The King, Queen and Prince Royal had been on a month-long retreat at the Vila Viçosa in the Alentejo, where they routinely spent time hunting during the winter. The previous political events had forced King Carlos to cut his retreat short and to return to Lisbon, the royal family catching the train from Vila Viçosa on the morning of 1 February.
There were only a few people in the Terreiro do Paço as the carriage rounded the eastern part of the square and the first shot rang out. As reported later, a bearded man had walked out into the road after the carriage had passed; he removed a Winchester carbine rifle hidden under his overcoat, knelt on one knee and fired at the King from a distance of about 8 metres . The shot struck the king's neck, killing him instantly; another gunman in the square opened fire at the carriage while onlookers ran in panic. The assassins then turned their attention to the Prince Royal, Luís Filipe, the prince was struck by a large-caliber shot which exited from the top of his skull.

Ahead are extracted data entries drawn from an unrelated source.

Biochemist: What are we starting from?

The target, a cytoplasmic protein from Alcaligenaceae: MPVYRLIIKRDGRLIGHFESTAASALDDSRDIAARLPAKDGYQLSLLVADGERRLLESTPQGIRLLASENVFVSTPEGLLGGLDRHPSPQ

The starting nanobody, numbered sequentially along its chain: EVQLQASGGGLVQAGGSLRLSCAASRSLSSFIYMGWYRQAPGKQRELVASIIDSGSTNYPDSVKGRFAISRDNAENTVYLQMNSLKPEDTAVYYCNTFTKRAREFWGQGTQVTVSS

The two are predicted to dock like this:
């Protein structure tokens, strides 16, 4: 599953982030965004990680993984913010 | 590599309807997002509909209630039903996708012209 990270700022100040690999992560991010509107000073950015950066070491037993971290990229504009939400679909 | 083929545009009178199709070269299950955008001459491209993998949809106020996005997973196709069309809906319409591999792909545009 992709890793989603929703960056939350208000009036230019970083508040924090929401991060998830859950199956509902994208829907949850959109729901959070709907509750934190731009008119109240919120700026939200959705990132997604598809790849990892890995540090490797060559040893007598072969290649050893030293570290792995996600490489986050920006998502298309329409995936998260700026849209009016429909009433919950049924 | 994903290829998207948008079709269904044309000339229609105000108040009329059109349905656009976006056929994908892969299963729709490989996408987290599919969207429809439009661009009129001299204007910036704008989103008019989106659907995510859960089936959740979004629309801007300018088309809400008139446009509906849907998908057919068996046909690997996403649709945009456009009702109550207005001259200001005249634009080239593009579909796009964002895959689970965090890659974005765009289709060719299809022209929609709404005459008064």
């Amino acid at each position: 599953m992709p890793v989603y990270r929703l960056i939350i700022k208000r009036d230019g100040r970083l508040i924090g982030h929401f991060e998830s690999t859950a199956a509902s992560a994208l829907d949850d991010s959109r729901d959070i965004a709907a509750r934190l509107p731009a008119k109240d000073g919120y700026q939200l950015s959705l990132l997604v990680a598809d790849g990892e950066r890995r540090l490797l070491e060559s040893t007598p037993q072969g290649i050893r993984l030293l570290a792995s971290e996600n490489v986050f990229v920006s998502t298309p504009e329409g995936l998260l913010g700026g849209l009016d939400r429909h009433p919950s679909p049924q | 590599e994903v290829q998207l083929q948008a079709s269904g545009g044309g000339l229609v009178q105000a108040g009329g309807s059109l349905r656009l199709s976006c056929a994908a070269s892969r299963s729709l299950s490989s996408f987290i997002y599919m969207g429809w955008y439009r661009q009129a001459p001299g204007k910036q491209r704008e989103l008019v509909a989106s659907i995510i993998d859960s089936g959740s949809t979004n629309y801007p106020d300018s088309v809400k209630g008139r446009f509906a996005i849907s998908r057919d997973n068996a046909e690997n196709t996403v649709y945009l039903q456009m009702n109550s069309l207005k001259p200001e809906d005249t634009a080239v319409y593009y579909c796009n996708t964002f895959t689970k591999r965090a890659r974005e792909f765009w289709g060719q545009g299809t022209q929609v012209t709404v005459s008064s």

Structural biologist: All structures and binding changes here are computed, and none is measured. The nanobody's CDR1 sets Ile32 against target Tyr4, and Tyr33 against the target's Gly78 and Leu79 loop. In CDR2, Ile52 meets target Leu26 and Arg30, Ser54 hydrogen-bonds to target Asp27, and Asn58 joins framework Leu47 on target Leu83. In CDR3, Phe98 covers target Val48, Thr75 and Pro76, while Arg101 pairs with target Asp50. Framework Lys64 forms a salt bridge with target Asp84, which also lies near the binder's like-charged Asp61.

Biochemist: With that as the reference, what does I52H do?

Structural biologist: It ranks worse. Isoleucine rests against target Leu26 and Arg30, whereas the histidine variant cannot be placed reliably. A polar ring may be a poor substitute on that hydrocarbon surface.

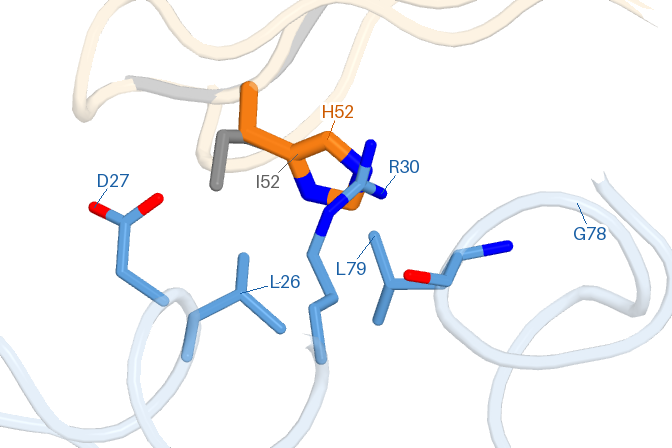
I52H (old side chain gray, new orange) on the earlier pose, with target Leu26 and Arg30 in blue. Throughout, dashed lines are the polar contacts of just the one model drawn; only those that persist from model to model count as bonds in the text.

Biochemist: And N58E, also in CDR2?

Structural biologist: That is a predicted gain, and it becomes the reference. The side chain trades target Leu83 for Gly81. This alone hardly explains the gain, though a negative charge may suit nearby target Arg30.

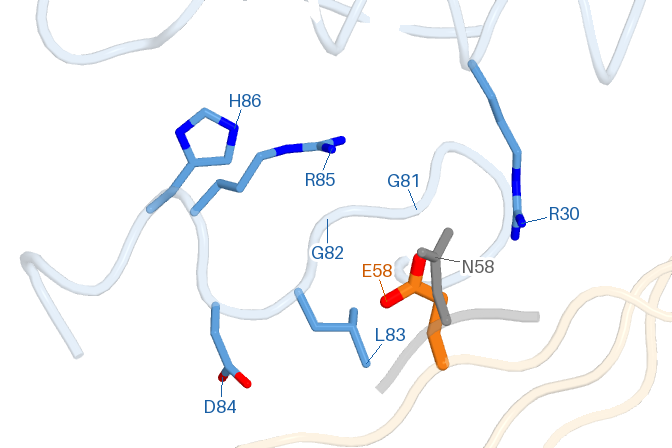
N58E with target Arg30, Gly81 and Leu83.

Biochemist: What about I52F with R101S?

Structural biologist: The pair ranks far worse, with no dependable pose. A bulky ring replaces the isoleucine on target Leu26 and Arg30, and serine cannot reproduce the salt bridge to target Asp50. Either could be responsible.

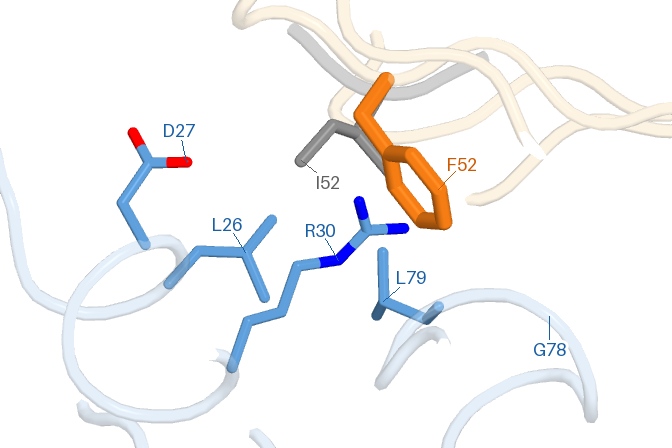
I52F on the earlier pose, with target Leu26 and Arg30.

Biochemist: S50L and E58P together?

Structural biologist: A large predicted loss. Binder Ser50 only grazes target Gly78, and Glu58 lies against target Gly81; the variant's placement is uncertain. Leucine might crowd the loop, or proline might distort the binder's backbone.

The assassination of King Carlos and the Prince Royal was the effective end of a constitutional monarchy in Portugal (later confirmed by the 5 October 1910 revolution). The regime functioned for another 33 months with growing agitation and demands for reform (although considerably less than in the future First Republic). It cannot be denied that the weak and permissive attitude in the Government of Acclamation was an incentive for the Republican Party to attempt another coup.